[Start of section]

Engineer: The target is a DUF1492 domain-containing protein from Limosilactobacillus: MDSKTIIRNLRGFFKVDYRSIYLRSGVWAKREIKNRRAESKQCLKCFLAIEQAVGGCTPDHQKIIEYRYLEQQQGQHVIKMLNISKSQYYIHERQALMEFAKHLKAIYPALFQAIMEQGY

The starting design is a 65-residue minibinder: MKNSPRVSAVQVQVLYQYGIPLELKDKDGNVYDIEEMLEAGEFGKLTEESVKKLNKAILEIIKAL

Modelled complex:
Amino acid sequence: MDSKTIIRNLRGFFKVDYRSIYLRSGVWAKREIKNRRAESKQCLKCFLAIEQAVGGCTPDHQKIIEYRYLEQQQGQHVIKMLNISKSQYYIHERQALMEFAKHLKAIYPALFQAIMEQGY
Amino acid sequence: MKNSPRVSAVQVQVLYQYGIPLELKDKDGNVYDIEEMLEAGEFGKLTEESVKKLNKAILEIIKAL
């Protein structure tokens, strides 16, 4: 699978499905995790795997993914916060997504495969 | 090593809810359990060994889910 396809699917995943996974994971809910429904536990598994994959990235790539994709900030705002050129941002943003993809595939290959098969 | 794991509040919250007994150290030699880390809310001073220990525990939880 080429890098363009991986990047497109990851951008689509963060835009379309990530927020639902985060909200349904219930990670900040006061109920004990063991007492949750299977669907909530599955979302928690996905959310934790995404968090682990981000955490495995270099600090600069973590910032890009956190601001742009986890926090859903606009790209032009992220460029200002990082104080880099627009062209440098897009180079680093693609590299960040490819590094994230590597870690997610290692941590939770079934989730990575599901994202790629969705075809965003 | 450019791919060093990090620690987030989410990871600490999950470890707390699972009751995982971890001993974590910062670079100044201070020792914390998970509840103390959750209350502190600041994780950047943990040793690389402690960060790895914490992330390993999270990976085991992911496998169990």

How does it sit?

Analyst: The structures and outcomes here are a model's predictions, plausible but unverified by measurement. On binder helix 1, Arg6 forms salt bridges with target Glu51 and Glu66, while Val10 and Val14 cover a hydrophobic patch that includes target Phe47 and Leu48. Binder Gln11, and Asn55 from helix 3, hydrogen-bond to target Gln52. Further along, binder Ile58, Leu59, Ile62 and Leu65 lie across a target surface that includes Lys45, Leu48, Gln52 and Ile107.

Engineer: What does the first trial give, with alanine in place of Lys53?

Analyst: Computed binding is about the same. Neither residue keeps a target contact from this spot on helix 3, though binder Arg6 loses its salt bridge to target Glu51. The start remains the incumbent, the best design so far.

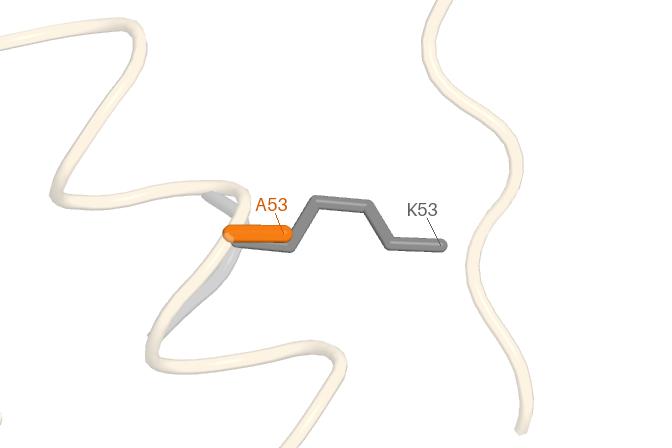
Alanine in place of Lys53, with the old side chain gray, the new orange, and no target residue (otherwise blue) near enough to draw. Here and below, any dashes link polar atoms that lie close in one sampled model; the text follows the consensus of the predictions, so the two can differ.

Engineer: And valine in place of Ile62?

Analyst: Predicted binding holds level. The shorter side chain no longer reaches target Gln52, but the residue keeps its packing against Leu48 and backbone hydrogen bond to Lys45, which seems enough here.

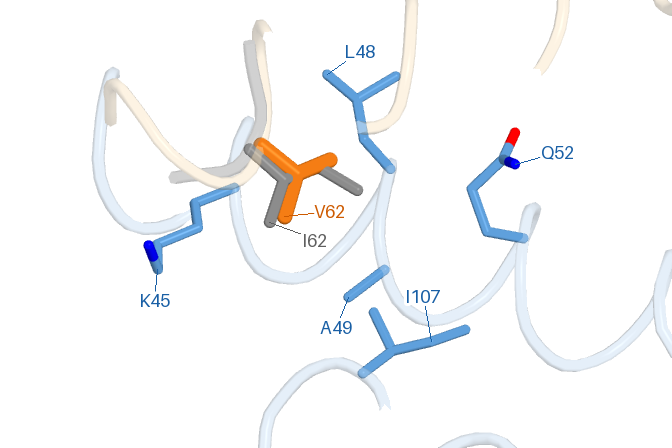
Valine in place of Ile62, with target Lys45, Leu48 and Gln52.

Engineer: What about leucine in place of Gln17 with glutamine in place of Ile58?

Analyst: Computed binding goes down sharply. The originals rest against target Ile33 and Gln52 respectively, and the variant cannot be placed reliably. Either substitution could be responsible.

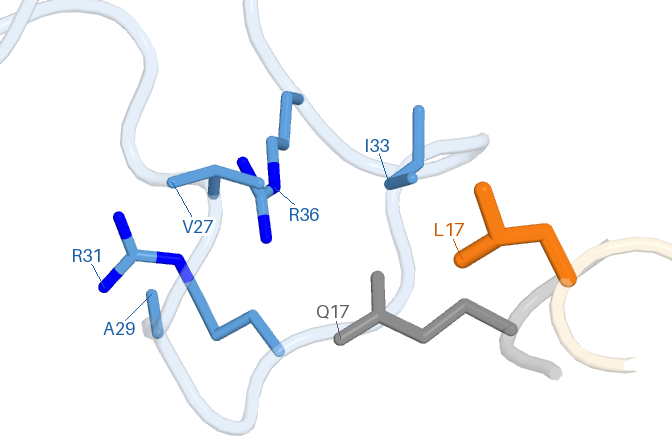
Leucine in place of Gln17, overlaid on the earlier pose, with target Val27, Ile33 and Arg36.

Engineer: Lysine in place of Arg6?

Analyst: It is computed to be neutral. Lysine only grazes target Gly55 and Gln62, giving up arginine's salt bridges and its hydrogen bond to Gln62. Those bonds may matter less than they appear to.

[End of section]
[Start of section]

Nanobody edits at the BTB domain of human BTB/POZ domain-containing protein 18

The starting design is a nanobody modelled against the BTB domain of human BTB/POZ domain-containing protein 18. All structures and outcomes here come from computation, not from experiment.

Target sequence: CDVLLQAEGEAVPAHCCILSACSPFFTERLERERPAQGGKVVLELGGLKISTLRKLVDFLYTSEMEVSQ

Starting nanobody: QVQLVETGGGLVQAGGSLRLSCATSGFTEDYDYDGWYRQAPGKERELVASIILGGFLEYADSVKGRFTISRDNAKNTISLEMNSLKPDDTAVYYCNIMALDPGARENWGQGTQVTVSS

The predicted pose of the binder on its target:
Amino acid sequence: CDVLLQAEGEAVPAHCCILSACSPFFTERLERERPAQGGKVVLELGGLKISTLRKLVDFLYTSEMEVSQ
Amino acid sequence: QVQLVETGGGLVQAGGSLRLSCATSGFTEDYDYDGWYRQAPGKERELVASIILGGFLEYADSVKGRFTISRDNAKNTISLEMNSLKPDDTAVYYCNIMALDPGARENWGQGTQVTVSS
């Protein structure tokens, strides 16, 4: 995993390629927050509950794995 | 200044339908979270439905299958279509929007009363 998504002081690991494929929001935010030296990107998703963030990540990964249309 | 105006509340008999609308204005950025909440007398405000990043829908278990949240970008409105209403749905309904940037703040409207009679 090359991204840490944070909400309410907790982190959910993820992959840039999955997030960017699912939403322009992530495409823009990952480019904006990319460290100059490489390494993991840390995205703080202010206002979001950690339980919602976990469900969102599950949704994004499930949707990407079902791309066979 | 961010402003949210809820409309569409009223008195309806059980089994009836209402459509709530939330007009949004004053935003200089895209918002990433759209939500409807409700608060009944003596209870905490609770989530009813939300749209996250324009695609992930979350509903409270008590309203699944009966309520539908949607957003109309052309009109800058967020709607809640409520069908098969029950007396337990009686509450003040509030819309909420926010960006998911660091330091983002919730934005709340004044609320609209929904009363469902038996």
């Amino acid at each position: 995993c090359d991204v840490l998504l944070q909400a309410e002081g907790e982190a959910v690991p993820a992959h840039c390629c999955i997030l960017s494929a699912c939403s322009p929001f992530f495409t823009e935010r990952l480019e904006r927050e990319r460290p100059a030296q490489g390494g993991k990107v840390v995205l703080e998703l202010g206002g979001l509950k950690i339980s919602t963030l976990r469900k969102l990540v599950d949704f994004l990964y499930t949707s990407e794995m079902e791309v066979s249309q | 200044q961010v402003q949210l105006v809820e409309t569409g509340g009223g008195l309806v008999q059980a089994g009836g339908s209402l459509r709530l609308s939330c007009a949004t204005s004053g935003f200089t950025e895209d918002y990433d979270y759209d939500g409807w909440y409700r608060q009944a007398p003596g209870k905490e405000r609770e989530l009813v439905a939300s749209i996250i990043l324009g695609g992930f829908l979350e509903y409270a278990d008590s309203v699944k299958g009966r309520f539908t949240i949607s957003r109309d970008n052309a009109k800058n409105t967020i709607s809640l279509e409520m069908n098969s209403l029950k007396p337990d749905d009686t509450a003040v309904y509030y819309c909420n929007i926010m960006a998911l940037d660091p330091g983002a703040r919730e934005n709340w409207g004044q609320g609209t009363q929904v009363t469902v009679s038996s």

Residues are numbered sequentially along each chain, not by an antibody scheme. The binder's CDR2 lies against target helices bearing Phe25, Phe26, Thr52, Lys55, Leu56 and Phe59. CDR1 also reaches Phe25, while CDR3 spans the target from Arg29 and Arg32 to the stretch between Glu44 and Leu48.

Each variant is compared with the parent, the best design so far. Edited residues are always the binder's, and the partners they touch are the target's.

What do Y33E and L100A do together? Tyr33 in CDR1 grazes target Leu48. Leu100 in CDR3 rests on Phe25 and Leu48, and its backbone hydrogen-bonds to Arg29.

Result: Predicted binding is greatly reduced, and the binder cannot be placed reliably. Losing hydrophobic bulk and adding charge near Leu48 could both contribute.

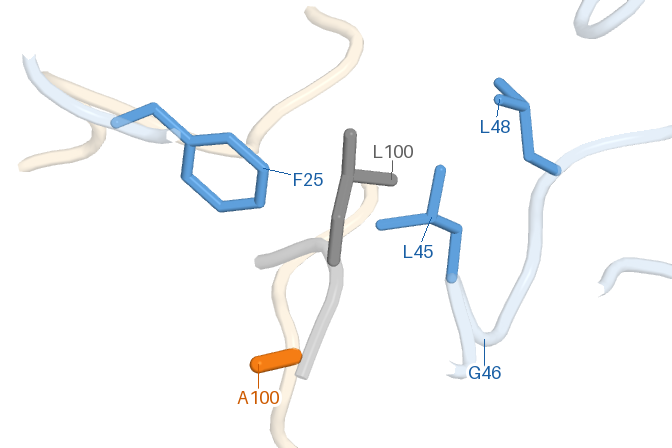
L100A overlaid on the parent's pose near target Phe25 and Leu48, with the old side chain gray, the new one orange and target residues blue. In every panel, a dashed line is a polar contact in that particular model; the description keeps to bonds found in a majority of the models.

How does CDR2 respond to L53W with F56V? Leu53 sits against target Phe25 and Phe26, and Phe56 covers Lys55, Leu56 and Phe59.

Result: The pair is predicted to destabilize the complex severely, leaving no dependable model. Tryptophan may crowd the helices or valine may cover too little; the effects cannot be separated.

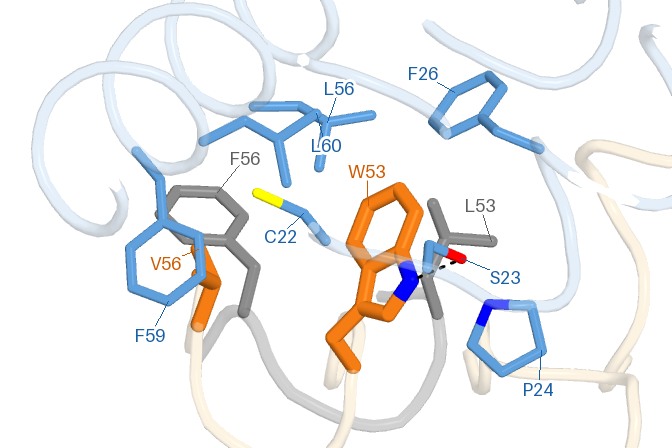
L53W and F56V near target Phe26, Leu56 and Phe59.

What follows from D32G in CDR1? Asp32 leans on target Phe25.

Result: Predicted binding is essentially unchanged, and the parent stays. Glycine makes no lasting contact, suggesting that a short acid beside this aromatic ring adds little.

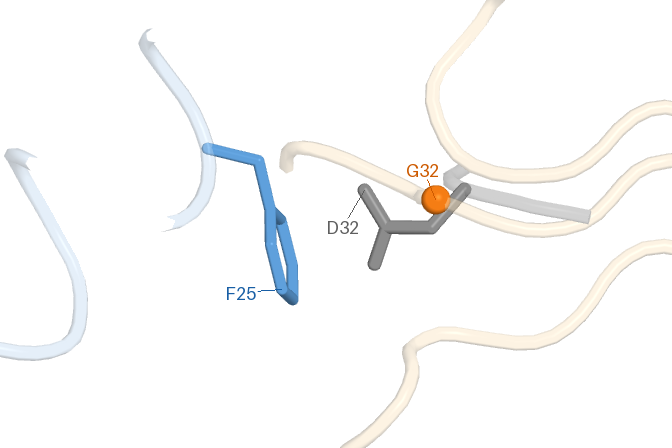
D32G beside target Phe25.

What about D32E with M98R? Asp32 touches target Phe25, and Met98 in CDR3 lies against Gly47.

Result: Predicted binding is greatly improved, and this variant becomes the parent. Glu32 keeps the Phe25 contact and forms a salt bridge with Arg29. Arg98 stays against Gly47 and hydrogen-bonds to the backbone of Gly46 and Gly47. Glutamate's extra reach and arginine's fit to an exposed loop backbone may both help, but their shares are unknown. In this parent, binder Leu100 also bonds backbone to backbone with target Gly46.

[End of section]

## Exercise description
Within the material above, copy exactly the lines from the line that holds "Engineer: What does" up to and including the line that holds "Analyst: Computed binding is".

## Answer section
Engineer: What does the first trial give, with alanine in place of Lys53?

Analyst: Computed binding is about the same. Neither residue keeps a target contact from this spot on helix 3, though binder Arg6 loses its salt bridge to target Glu51. The start remains the incumbent, the best design so far.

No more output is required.